她伸手用拇指在他嘴唇上抹开,把红的匀开。
“别擦。”她说,“留着。”
“回去开车看不见。”
“那你就别照镜子。”
她拉开车门坐进去。韩澄绕到驾驶座,发动车子。车开出停车位的时候,她靠在副驾的椅背上,偏头看着窗外。
车开过两条街,她忽然开口。
“你开车的时候下颌也会咬紧。”
“那是习惯。”
“嗯。”她的声音带着笑意和倦意,“好看的 habit。”
到她那个安全屋楼下的时候,车停下来。她坐直了,看了看窗外的公寓楼,然后转过头看他。
“明天晚上。”她说。
“明天晚上。”
“你别迟到。”她伸手拉开车门,“迟到我就自己去,不带你了。”
她下了车,走了两步,在公寓楼门口回头。

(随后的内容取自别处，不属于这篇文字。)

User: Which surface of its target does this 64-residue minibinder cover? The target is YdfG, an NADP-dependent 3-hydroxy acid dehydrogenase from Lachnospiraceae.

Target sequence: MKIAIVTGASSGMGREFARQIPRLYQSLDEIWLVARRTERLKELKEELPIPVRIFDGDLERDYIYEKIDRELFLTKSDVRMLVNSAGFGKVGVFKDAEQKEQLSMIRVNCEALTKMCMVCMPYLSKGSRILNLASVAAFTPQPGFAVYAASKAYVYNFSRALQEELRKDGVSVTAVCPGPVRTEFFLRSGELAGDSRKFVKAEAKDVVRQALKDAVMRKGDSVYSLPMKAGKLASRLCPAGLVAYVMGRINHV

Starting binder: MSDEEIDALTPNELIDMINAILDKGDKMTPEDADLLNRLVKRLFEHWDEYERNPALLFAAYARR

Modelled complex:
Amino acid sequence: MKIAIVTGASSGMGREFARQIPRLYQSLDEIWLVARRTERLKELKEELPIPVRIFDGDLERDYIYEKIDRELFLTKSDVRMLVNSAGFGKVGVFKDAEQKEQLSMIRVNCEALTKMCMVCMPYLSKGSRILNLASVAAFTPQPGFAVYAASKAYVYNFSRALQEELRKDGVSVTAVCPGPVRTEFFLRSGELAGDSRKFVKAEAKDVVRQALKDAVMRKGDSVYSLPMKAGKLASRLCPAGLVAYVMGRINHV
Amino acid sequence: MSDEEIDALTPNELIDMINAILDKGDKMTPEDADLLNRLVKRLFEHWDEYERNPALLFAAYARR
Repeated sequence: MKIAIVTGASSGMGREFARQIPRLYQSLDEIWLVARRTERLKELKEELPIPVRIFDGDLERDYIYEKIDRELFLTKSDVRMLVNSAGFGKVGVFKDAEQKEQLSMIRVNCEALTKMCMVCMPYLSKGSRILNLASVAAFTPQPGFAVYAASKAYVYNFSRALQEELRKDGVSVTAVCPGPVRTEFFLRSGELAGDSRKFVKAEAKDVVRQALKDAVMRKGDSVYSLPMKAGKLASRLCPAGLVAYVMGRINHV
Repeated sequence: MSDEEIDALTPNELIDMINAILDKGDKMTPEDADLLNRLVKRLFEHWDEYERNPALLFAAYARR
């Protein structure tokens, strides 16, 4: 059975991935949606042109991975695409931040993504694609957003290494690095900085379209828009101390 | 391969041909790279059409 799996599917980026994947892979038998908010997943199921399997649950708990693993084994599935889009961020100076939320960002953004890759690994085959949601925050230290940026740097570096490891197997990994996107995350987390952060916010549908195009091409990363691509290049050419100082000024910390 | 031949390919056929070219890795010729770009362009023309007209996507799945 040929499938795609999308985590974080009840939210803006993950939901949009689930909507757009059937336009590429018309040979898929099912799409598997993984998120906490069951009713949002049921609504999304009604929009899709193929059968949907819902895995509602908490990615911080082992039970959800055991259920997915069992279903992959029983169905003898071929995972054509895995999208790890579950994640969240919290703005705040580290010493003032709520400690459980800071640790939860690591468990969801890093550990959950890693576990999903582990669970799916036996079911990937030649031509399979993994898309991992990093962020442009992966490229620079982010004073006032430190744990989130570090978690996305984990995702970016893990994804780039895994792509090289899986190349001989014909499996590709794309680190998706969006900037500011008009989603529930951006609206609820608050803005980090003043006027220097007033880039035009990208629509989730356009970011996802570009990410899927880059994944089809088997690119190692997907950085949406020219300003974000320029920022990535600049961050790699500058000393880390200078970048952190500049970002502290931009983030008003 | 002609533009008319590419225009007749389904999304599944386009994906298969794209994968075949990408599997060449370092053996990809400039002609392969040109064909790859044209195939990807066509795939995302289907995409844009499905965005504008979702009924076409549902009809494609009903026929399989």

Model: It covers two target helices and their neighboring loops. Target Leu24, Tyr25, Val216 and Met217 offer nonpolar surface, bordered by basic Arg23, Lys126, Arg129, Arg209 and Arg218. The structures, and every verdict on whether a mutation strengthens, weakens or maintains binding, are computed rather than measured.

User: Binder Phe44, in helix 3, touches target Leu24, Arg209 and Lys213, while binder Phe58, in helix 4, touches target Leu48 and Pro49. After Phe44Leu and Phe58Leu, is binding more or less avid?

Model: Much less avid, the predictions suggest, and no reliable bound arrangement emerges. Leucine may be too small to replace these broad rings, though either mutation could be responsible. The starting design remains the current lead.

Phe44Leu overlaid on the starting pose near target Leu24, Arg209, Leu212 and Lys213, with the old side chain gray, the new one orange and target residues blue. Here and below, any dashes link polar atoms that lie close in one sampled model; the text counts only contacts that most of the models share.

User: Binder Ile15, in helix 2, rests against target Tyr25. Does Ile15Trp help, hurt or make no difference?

她没说话,只是举起一只手,晃了晃。
然后她推开楼门进去了。
韩澄坐在车里,从后视镜看着那扇玻璃门合上。
他挂上挡,车子缓缓驶离路边,汇入夜间车流。街灯一盏一盏地从挡风玻璃上滑过去,城市的光在车窗外流成一条河。
他的右手搭在方向盘上,左手抬起来,指腹碰了碰自己的下唇。
还是有点黏。
他的嘴角动了动。
街灯继续往身后滑。城市在车窗外亮着。他开向回家的路。